*** Material for the task Section Begins ***

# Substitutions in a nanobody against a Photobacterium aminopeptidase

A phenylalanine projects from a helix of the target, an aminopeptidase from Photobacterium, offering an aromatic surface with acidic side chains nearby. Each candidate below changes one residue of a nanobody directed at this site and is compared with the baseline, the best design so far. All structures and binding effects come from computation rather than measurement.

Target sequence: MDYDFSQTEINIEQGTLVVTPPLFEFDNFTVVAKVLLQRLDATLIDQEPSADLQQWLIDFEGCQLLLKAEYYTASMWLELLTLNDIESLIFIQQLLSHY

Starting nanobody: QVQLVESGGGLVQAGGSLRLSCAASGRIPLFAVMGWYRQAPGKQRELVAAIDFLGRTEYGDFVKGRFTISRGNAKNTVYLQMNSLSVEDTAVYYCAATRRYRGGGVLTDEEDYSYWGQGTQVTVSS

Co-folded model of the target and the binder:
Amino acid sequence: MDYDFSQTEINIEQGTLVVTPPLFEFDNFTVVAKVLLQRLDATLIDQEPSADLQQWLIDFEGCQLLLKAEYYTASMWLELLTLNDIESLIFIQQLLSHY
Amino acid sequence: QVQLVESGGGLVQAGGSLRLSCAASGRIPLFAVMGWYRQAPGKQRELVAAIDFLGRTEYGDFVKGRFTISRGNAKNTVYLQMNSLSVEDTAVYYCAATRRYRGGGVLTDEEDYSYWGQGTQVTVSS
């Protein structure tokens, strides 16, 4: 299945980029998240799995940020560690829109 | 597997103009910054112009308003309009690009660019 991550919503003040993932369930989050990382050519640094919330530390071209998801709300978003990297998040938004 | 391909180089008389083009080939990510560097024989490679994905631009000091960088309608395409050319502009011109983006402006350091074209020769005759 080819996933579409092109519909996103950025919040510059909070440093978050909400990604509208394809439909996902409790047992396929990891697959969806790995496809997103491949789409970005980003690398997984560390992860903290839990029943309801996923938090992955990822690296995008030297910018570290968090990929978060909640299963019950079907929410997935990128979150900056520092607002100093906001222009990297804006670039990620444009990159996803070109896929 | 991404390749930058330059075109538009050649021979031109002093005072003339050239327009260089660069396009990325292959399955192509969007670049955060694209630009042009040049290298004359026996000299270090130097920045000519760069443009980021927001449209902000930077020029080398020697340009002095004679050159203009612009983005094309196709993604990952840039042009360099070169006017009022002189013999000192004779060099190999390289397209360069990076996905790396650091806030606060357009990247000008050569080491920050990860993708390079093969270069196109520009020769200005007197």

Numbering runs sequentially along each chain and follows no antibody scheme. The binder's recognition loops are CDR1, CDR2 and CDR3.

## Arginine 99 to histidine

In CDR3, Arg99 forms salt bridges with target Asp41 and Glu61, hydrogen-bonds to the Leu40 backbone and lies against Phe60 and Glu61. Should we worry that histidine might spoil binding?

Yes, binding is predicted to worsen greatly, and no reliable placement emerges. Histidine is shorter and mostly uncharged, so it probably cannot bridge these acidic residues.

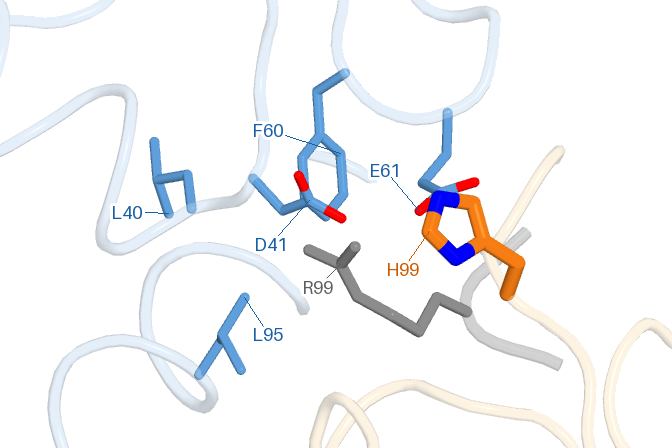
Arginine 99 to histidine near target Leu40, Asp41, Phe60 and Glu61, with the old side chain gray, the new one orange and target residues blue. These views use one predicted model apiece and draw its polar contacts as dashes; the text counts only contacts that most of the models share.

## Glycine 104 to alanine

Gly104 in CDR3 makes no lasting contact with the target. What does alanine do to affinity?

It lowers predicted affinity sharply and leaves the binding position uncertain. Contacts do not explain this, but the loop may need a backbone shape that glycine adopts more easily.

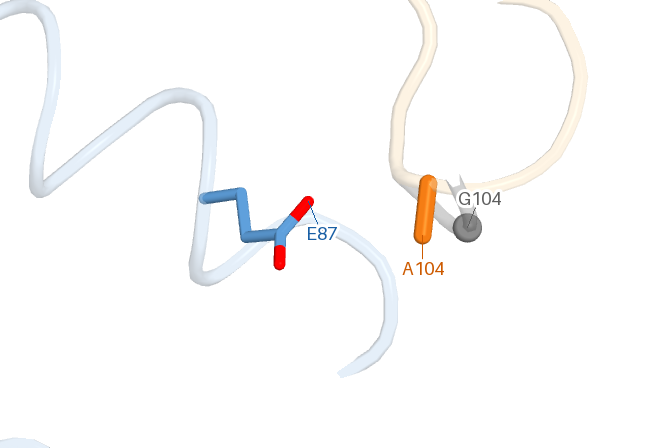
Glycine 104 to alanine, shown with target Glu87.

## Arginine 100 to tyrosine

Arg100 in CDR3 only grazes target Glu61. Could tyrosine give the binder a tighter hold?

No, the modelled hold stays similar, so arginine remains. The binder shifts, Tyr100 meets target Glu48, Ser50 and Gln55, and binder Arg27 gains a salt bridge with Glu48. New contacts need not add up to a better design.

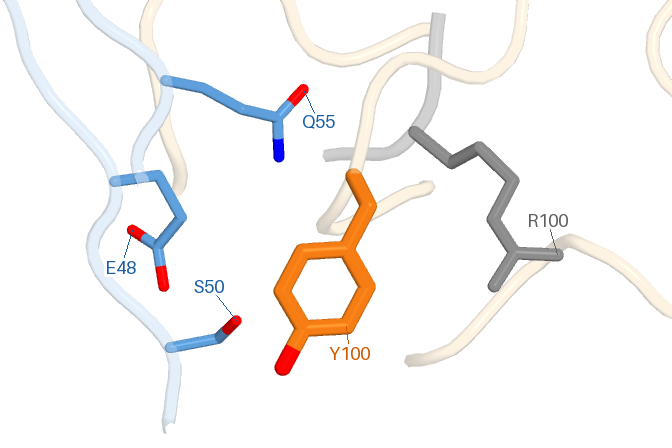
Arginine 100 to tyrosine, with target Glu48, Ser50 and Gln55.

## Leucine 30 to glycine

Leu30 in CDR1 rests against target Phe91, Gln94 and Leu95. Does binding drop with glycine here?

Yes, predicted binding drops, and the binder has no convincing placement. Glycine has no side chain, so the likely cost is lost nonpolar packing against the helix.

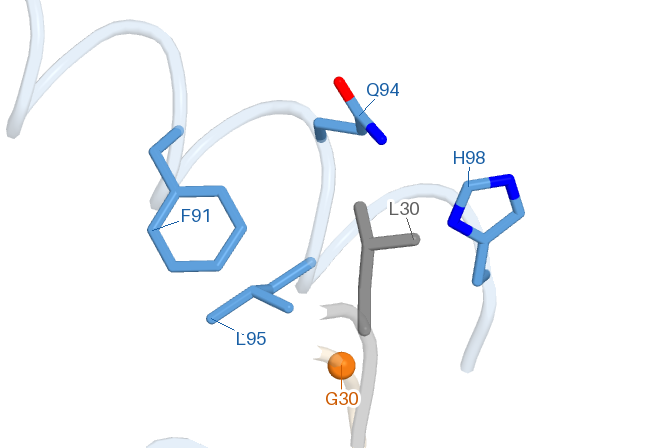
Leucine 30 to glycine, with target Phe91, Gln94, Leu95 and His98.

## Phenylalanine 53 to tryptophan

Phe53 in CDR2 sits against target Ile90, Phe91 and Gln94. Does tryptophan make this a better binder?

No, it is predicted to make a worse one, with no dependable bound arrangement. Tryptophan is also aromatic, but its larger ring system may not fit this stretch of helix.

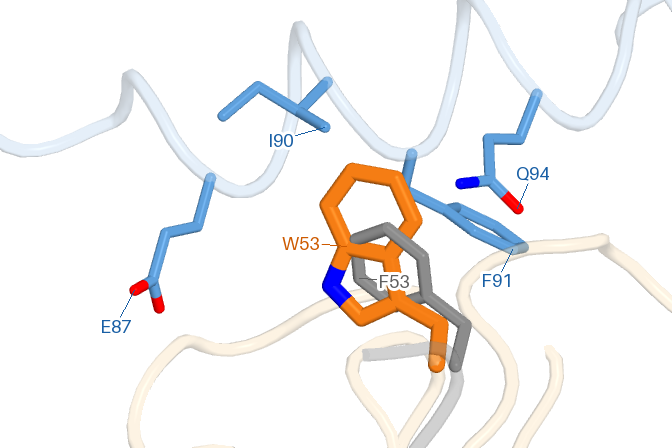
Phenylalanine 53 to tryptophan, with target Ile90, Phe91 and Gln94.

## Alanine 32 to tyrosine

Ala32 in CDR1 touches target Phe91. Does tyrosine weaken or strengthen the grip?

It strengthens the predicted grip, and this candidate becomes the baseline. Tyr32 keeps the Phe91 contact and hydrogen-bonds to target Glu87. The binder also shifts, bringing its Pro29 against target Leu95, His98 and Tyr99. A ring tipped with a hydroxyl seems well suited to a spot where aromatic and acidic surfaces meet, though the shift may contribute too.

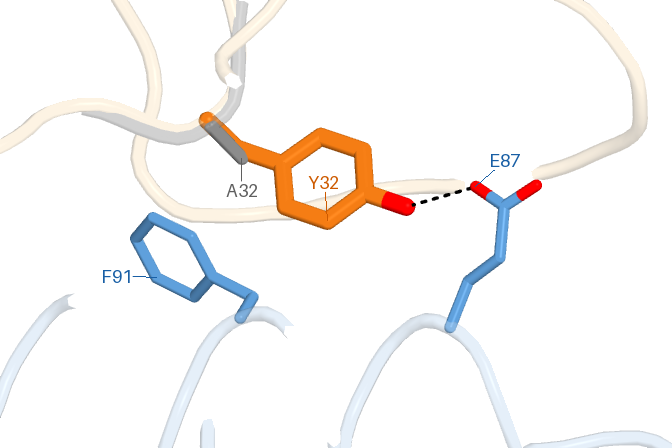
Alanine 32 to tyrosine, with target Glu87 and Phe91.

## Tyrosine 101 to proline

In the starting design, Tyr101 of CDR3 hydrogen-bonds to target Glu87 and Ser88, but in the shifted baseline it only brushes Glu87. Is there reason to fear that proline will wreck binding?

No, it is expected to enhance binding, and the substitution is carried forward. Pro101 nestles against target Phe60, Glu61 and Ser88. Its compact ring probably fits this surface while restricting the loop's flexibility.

*** Material for the task Section Ends ***

» **Task to carry out**
How many lines of the material above contain the word "that"? Answer with the number only.

» **Written response**
4